谢宏言说:“你算年纪,李锦独宠十年,这十年间,只有十三出来了,若是陛下敢乱来,李锦都带着那星星跑路了。”
谢宏言说:“你现在要做什么放手去做,其余的我来,北地的军费不对,阮贤离开之前,你既然冬猎什么都不做,最好把这件事当做当务之急来做,李家皇室给我们的耐心是有限的。”
“你不知道吗?”沈简眼带不解说:“李明启此前磨的李明薇多给了北地钱。”
“给北地钱?”谢宏言蹭的起来,“不能。”
沈简侧头翻了个白眼,“司南听着那星星铁公鸡拔毛了,大半夜冲到了襄王府搓手等着,钱都过去了,我头一次见司南脸笑的稀巴烂,怕是得了小佟和雀雀都没有那么激动。”
阮贤听着李明薇给钱了,吓得以为司南把李明薇怎么打服了,跑来疯锤侯府的门,吓得他以为北地那头谁打进来。

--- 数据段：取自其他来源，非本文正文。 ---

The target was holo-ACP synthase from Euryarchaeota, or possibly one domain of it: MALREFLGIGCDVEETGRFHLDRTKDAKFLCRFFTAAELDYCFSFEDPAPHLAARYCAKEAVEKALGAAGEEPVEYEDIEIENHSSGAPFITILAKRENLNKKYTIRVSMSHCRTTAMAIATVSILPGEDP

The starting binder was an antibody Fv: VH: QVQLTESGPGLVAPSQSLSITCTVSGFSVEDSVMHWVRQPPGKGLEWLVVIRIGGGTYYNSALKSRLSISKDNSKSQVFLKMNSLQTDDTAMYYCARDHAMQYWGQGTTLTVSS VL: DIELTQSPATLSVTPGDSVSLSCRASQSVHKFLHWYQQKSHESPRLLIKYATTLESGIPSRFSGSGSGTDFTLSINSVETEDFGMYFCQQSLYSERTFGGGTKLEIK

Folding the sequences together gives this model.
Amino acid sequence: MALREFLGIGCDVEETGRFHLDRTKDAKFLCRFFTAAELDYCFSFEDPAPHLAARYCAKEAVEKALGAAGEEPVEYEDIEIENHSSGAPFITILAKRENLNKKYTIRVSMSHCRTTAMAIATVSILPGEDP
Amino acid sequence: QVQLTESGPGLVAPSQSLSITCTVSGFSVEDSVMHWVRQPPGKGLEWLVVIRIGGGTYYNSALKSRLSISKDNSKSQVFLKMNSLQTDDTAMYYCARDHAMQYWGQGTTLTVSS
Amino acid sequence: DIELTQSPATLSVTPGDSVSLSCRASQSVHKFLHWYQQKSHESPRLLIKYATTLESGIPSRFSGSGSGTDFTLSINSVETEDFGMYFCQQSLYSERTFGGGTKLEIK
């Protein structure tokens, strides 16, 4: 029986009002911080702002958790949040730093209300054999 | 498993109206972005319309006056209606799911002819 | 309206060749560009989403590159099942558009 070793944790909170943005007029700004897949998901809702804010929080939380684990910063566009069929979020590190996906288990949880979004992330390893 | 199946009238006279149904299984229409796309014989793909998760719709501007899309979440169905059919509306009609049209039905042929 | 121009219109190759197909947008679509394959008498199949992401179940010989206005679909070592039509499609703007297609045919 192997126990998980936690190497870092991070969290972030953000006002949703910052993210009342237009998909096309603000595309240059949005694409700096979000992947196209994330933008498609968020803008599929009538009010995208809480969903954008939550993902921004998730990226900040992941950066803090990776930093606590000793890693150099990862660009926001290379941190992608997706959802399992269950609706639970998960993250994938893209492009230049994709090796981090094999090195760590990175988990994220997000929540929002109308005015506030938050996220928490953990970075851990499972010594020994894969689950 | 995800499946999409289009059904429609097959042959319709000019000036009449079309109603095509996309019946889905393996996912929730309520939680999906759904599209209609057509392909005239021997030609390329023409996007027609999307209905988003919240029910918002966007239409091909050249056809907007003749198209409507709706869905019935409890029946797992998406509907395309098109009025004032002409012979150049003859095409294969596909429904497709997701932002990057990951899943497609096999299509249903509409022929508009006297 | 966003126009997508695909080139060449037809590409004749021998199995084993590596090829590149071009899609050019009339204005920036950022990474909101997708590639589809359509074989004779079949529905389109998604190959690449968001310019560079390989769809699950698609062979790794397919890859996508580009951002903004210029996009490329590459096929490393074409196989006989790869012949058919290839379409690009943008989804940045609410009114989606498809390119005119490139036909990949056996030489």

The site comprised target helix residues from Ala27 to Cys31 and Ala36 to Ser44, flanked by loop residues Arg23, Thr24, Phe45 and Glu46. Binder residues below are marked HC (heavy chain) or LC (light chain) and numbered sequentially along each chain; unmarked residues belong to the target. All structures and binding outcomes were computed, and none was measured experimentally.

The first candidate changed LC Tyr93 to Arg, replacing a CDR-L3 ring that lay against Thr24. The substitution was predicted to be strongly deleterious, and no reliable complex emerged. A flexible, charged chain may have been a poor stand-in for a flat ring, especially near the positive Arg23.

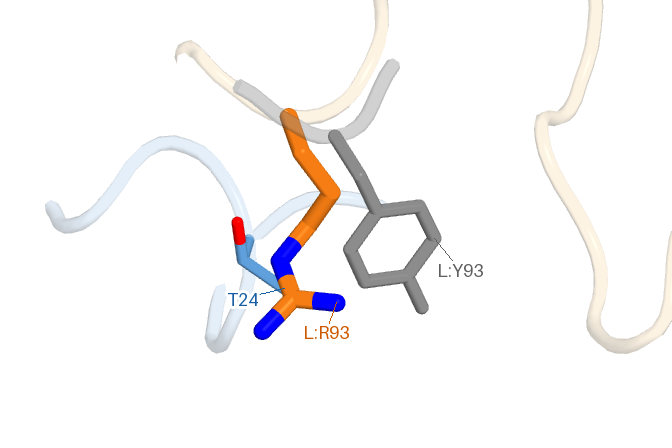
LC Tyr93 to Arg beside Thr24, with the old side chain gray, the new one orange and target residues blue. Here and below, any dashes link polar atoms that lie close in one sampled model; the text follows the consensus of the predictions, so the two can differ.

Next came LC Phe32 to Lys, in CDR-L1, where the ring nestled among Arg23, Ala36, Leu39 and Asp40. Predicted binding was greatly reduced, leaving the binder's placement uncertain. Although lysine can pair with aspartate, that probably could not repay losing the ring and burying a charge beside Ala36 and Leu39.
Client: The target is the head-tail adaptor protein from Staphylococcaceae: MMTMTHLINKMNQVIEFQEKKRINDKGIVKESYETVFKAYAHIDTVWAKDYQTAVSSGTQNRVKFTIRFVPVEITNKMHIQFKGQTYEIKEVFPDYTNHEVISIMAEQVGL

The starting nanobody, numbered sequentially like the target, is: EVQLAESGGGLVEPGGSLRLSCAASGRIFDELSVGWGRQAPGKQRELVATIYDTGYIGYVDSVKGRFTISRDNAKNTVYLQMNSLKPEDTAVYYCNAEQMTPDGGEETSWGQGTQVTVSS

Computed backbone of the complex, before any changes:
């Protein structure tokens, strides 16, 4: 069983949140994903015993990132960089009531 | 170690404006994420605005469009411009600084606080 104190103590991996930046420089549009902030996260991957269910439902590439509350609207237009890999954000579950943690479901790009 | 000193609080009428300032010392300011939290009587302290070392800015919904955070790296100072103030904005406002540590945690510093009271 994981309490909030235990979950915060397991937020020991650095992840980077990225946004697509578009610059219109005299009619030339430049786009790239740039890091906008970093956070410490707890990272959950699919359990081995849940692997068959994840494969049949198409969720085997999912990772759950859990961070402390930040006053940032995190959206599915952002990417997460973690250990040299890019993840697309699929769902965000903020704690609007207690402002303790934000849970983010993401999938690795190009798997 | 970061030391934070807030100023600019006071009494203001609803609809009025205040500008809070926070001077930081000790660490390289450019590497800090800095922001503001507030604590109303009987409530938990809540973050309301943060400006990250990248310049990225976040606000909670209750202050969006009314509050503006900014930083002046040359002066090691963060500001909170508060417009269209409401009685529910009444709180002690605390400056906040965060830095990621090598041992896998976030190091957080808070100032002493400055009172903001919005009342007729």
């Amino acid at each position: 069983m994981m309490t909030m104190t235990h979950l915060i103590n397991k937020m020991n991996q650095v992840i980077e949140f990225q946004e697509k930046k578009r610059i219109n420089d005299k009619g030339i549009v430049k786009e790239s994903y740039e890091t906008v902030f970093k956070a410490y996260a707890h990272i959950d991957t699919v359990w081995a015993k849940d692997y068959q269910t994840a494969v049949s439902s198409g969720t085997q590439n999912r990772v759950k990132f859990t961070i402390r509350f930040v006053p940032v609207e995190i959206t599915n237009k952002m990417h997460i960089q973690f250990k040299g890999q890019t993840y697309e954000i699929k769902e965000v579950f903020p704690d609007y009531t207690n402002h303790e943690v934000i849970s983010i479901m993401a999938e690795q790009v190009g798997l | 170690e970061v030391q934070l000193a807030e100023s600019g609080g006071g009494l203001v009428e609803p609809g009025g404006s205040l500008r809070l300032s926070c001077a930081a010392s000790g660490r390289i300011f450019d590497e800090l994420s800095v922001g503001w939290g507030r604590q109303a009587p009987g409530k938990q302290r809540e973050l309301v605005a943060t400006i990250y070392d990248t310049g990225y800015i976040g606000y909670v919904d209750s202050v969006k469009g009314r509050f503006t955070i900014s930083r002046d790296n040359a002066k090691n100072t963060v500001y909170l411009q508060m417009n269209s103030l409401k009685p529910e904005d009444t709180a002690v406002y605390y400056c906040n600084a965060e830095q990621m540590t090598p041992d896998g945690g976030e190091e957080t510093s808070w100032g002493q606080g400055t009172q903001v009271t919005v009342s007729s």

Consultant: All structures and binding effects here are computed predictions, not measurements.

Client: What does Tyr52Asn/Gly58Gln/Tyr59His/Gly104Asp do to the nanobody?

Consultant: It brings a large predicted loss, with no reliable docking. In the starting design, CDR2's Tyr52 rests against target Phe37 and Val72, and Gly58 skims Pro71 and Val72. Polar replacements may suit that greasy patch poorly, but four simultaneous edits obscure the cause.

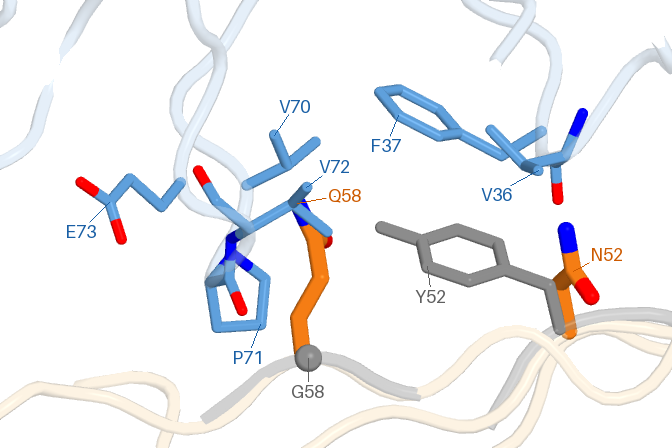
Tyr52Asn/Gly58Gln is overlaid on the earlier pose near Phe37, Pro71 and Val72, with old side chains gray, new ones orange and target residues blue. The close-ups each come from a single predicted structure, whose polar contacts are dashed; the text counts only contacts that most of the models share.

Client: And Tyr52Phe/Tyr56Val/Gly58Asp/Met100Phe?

最惊吓的还是李玕璋,据李芳漏话出来,愣是杀到襄王府和李明薇四目相对无语哽咽,最后要开口问点什么了,见李明薇打了个哈欠困了,憋着话走了。
大约是不会追究了,追究了那就是私自挪动国库,亲王身份先给那星星扯来丢了。
沈简说:“今朝对北地的账目不清楚,但她很肯定的就是钱不够用,而且这些年钱都是捏在司南手中的,退一万步来说,司南贪钱做什么?给小胖买肉?还是红枣打马鞍?”
司南也是穷的叮当响,鹰隼和马都是兄妹共有的。
谢宏言看他,“所以,你最好去提点下司南,好好去给李星弦说说账目,不然等着陛下亲自来看,什么都来不及了。”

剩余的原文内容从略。